▶ [WHAT YOU HAVE TO DO] Please print each record that follows precisely as it appears.

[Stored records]
________________

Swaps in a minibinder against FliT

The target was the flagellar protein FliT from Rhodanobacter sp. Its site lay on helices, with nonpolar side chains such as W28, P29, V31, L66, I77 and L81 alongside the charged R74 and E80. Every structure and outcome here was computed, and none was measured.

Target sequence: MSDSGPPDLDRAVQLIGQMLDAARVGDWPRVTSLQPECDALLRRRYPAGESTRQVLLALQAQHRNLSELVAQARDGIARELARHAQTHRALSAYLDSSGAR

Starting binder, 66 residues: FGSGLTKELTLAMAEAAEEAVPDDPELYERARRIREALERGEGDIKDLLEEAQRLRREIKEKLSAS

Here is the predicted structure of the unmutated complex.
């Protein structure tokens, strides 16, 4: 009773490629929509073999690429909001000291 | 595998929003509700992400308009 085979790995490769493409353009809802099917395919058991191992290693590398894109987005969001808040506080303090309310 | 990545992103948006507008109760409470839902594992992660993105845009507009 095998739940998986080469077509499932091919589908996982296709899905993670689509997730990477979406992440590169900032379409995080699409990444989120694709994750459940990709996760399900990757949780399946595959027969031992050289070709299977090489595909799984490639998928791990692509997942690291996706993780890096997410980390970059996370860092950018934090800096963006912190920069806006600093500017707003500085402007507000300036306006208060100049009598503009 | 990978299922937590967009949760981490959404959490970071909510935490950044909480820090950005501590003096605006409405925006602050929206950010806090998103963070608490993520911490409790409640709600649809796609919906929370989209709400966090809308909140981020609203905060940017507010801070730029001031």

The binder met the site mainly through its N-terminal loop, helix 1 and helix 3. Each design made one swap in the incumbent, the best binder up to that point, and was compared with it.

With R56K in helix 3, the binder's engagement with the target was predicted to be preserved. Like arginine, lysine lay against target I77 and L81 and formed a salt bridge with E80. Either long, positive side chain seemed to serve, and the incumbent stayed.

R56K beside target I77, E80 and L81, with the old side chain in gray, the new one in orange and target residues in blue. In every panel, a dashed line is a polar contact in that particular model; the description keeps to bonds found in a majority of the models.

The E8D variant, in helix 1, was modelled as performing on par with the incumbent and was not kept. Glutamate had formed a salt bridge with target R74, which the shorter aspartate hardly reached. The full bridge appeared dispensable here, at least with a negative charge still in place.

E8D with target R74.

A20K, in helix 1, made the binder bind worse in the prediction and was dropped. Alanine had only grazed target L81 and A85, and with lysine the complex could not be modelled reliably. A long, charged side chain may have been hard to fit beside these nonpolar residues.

________________

▶ [WRITTEN RESPONSE]
Swaps in a minibinder against FliT

The target was the flagellar protein FliT from Rhodanobacter sp. Its site lay on helices, with nonpolar side chains such as W28, P29, V31, L66, I77 and L81 alongside the charged R74 and E80. Every structure and outcome here was computed, and none was measured.

Target sequence: MSDSGPPDLDRAVQLIGQMLDAARVGDWPRVTSLQPECDALLRRRYPAGESTRQVLLALQAQHRNLSELVAQARDGIARELARHAQTHRALSAYLDSSGAR

Starting binder, 66 residues: FGSGLTKELTLAMAEAAEEAVPDDPELYERARRIREALERGEGDIKDLLEEAQRLRREIKEKLSAS

Here is the predicted structure of the unmutated complex.
């Protein structure tokens, strides 16, 4: 009773490629929509073999690429909001000291 | 595998929003509700992400308009 085979790995490769493409353009809802099917395919058991191992290693590398894109987005969001808040506080303090309310 | 990545992103948006507008109760409470839902594992992660993105845009507009 095998739940998986080469077509499932091919589908996982296709899905993670689509997730990477979406992440590169900032379409995080699409990444989120694709994750459940990709996760399900990757949780399946595959027969031992050289070709299977090489595909799984490639998928791990692509997942690291996706993780890096997410980390970059996370860092950018934090800096963006912190920069806006600093500017707003500085402007507000300036306006208060100049009598503009 | 990978299922937590967009949760981490959404959490970071909510935490950044909480820090950005501590003096605006409405925006602050929206950010806090998103963070608490993520911490409790409640709600649809796609919906929370989209709400966090809308909140981020609203905060940017507010801070730029001031």

The binder met the site mainly through its N-terminal loop, helix 1 and helix 3. Each design made one swap in the incumbent, the best binder up to that point, and was compared with it.

With R56K in helix 3, the binder's engagement with the target was predicted to be preserved. Like arginine, lysine lay against target I77 and L81 and formed a salt bridge with E80. Either long, positive side chain seemed to serve, and the incumbent stayed.

R56K beside target I77, E80 and L81, with the old side chain in gray, the new one in orange and target residues in blue. In every panel, a dashed line is a polar contact in that particular model; the description keeps to bonds found in a majority of the models.

The E8D variant, in helix 1, was modelled as performing on par with the incumbent and was not kept. Glutamate had formed a salt bridge with target R74, which the shorter aspartate hardly reached. The full bridge appeared dispensable here, at least with a negative charge still in place.

E8D with target R74.

A20K, in helix 1, made the binder bind worse in the prediction and was dropped. Alanine had only grazed target L81 and A85, and with lysine the complex could not be modelled reliably. A long, charged side chain may have been hard to fit beside these nonpolar residues.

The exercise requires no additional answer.